While Aubry restricted his prediction to one-dimensional contacts at zero-point temperatures, the research collaboration was able to prove that extended, two-dimensional contacts at room temperature can also be put in motion without static friction. "We were able to turn Aubry's artificial one-dimensional set-up into a realistic situation and demonstrate that his idea remains valid in two-dimensional systems and at finite temperatures", Clemens Bechinger comments.
Observing particle movements directly also allowed the researchers to understand the disappearance of static friction between the colloid monolayer and the light crystal: It turns out that the colloidal monolayer twists ever so slightly in relation to the optical grid. That way, the particles do not lock on to the recesses of the substrate, which they would not find it easy to escape from. Instead, some of them position themselves around the ridges. If external force is applied, these particles do not have to escape from the recesses but are free to move straight away as soon as a minimum amount of force is exerted. Static friction disappears.
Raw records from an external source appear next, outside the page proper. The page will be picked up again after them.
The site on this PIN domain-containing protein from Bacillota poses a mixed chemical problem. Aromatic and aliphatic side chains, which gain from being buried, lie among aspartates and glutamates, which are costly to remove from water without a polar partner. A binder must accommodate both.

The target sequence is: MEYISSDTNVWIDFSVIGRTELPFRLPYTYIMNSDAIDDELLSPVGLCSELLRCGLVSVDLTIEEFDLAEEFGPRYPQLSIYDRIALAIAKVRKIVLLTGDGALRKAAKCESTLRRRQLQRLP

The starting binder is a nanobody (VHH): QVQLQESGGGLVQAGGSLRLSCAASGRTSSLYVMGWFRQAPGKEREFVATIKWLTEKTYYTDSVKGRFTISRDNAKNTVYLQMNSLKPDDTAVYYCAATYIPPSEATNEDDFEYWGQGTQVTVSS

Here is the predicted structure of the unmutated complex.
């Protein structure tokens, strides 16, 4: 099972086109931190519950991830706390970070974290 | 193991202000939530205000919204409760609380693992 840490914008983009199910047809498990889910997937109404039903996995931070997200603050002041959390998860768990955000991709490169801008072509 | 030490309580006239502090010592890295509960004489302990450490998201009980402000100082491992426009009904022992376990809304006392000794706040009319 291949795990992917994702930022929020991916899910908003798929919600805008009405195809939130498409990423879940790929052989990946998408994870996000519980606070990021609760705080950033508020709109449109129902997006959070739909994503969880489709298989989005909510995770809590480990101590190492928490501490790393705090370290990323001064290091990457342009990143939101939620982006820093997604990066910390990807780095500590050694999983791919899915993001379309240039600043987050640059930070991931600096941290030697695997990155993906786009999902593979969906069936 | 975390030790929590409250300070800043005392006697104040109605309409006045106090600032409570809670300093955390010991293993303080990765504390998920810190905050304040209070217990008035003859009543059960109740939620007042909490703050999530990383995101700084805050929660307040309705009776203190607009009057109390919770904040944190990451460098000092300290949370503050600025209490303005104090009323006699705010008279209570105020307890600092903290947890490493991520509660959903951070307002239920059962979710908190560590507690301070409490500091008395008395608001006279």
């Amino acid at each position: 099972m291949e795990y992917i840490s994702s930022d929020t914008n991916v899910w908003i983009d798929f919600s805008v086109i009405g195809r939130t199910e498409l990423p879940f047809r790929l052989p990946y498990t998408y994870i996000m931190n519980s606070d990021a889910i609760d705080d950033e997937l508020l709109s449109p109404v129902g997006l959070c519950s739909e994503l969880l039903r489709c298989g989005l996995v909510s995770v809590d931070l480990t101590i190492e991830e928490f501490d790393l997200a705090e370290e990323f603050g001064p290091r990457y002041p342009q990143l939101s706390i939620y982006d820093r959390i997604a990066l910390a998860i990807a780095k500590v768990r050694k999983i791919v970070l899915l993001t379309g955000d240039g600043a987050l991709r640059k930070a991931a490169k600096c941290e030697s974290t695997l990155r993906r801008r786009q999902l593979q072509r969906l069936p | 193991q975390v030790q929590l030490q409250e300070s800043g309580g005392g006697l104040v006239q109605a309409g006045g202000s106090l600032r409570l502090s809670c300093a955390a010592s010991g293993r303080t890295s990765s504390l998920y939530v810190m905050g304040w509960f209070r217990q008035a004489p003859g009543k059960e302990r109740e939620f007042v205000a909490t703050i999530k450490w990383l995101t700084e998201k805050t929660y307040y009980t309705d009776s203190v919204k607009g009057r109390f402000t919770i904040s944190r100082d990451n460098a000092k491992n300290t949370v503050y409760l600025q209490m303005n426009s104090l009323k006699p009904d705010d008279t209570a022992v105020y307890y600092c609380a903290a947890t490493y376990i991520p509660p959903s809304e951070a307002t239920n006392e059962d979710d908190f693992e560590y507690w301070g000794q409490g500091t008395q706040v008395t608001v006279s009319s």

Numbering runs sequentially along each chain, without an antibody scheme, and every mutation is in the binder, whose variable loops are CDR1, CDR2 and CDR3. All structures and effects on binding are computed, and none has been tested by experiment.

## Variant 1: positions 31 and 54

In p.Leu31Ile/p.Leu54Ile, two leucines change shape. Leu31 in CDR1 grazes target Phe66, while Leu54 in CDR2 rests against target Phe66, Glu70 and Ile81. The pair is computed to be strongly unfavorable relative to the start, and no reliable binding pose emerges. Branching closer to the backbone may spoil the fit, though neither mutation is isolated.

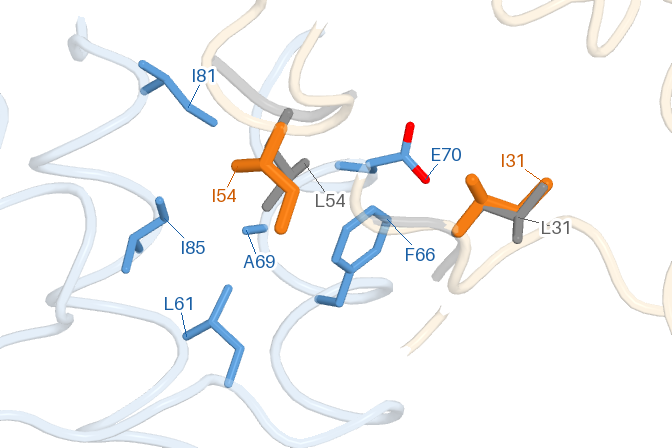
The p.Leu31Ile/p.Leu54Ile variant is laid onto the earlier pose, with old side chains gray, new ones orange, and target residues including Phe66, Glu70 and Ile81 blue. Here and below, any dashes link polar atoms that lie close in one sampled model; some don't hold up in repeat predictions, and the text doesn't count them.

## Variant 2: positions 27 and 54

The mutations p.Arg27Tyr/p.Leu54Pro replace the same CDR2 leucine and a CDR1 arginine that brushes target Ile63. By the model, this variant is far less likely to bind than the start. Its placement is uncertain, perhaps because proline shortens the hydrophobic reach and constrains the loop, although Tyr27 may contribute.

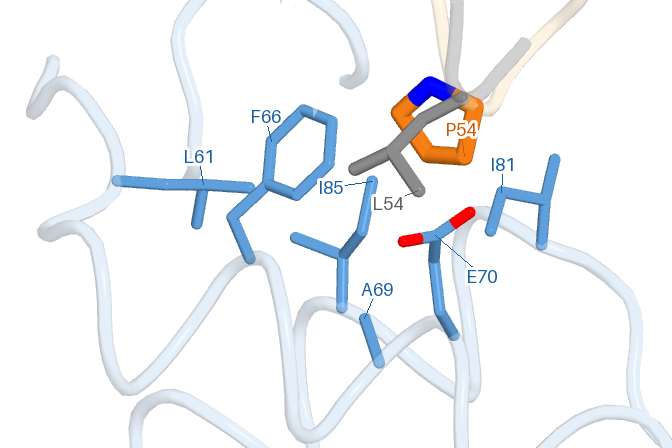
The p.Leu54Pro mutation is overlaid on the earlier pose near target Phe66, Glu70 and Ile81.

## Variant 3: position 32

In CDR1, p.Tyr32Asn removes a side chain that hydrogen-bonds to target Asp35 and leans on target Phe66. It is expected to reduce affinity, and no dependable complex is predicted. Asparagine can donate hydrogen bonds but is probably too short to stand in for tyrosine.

These results, which are in excellent agreement with the numerical simulations performed by the Italian team, show that static friction cannot only be suppressed, but also generated as desired if the contact pressure between the two surfaces is increased. This is important insofar as static friction - in contrast to sliding friction - is often a desired phenomenon. It enables us to grasp objects safely and ensures that wheels have sufficient grip. This way of varying static friction creates new opportunities for moving objects easily across surfaces and to lock them into place safely. This would be of immense advantage in micro- and nanomechanical gearboxes or couplings, since, here, typically only very small forces are at play.